The case of the day is Saleh v. Bush (9th Cir. 2017). Sundus Shaker Saleh was an Iraqi who became a refugee during the Iraq War when Kurdish forces aligned with the United States forced her to leave her home in 2003. She sued former President George W. Bush, Dick Cheney, Donald Rumsfeld, Condoleezza Rice, Colin Powell, Paul Wolfowitz, and the United States. Remember those guys and gals? Saleh brought her claim under the Alien Tort Statute, claiming the defendants had committed the crime of aggression, a violation of customary international law. The government certified that the defendants had been acting within the scope of their offices, and therefore the government was substituted as the sole defendant under the Westfall Act. The court then dismissed the claim on account of Saleh’s failure to exhaust her administrative remedies under the Federal Tort Claims Act. Saleh appealed.
The Westfall Act provides that the sole remedy for “injury or loss of property, or personal injury or death arising or resulting from the negligent or wrongful act or omission of any employee of the Government while acting within the scope of his office or employment” is a claim against the government, not against the employee.[efn_note]There are exceptions for so-called constitutional torts or when a statute specifically authorizes an action against the employee, but neither exception applied here.[/efn_note] The United States has waived it sovereign immunity in such cases, but only if the plaintiff first presents his claim to the relevant government agency for an administrative adjudication. It seems Saleh did not present her claim in this way.
Saleh argued that the prosecution of the Iraq War was outside the scope of the individual defendants’ offices, because they had been planning the war before entering office. The court rejected this argument easily. More interestingly, she claimed that the invasion of Iraq and the prosecution of the war was not an “official” act, because it was contrary to a treaty obligation. She cites the Pinochet case, in which the House of Lords found that Chilean dictator Augusto Pinochet’s acts were not official because they violated the Convention Against Torture. That decision, though, asked whether the acts were official as a matter of international law, not domestic law. Morevoer, to the extent statutes like the Westfall Act should be construed to avoid conflict with treaties, that rule applies only when the statute is ambiguous. There was no ambiguity in the Westfall Act.

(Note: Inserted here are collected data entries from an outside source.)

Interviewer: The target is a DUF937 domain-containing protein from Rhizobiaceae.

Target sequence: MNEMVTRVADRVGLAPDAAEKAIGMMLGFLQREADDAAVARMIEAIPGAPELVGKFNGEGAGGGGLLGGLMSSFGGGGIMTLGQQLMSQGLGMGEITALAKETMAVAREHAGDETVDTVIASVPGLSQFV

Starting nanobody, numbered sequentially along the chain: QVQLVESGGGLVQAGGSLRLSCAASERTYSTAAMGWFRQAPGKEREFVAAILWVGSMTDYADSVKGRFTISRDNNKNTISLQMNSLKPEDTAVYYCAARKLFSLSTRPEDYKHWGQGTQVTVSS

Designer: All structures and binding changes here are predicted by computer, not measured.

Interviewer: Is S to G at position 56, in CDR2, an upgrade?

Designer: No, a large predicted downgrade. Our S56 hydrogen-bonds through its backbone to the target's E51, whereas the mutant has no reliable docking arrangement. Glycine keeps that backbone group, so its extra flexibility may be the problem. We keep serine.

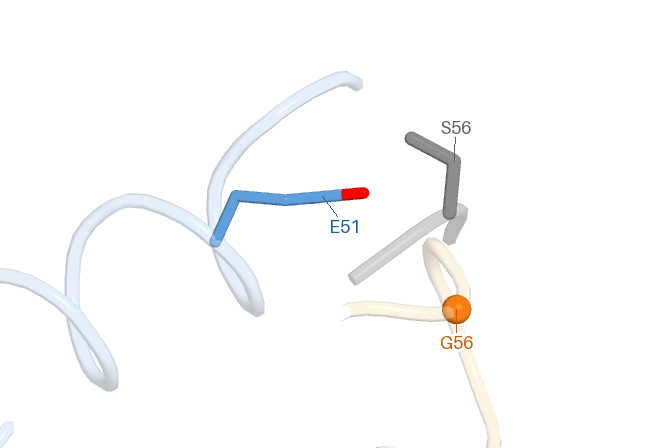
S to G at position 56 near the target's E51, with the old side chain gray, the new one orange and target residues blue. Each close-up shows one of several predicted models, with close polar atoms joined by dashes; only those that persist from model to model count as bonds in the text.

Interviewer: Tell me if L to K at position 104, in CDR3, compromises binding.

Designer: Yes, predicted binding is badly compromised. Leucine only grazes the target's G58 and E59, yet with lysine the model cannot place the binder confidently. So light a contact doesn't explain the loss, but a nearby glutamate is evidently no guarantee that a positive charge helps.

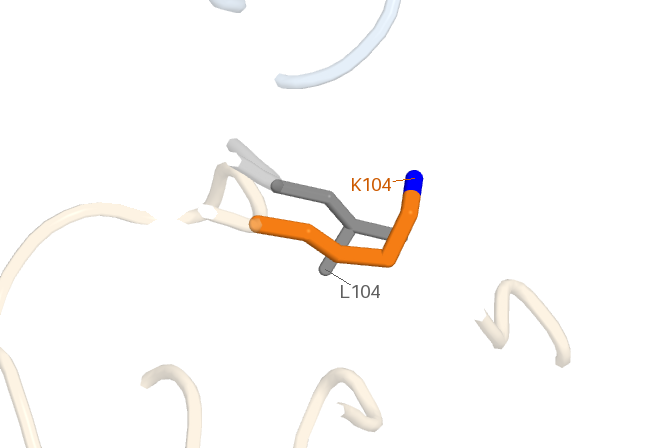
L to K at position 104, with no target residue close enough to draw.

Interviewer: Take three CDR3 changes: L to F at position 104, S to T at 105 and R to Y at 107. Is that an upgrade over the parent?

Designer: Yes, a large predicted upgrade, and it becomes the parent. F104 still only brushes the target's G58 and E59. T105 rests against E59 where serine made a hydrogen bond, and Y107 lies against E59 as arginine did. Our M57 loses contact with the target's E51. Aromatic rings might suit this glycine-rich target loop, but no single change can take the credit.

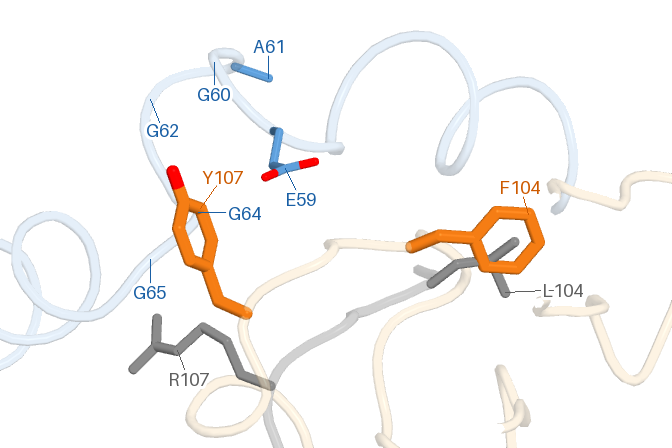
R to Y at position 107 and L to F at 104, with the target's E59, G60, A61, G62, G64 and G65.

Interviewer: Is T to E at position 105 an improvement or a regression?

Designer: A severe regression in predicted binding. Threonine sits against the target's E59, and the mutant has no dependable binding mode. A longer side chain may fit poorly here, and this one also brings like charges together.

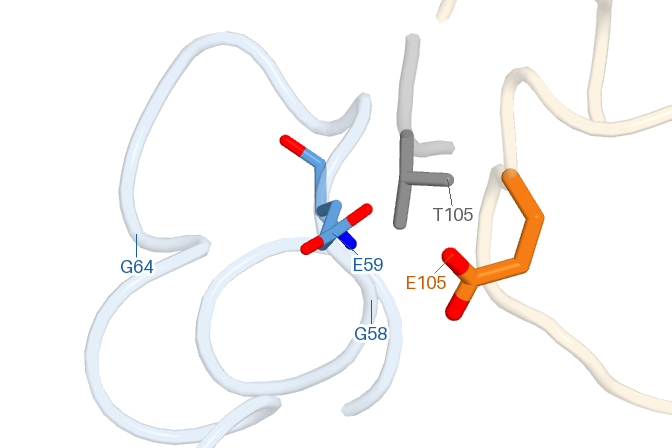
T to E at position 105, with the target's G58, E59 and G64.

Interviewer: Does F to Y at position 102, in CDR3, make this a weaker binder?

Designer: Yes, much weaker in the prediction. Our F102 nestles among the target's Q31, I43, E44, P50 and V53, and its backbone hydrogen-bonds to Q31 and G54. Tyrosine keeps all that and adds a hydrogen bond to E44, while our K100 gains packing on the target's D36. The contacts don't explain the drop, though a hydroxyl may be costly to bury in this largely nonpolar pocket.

Saleh’s final argument was that aggression is a violation of a jus cogens norm, and that “Congress simply cannot immunize a federal official from liability for a jus cogens violation.” The court was willing to assume without deciding that agression is indeed a jus cogens violation. But Saleh’s argument ran aground on precedent. The court pointed to Siderman de Blake v. Argentina, 965 F.2d 699 (9th Cir. 2003), where it held that a foreign sovereign was immune under the FSIA from liability for violations of the Convention Against Torture. If Congress can immunize a foreign government, than surely it can immunize a domestic official, as the doctrines surrounding domestic sovereign immunity are ultimately derived from constitutional law as opposed to “mere” customary international law. No doubt some will be unhappy with how the court ranked constitutional law and international law here, and one could say that even if the sovereign immunity of the United States is constitutional, the immunity of government officials is not. But be that as it may, there’s nothing more orthodox than the assertion that constitutional law ranks above international law in our legal system.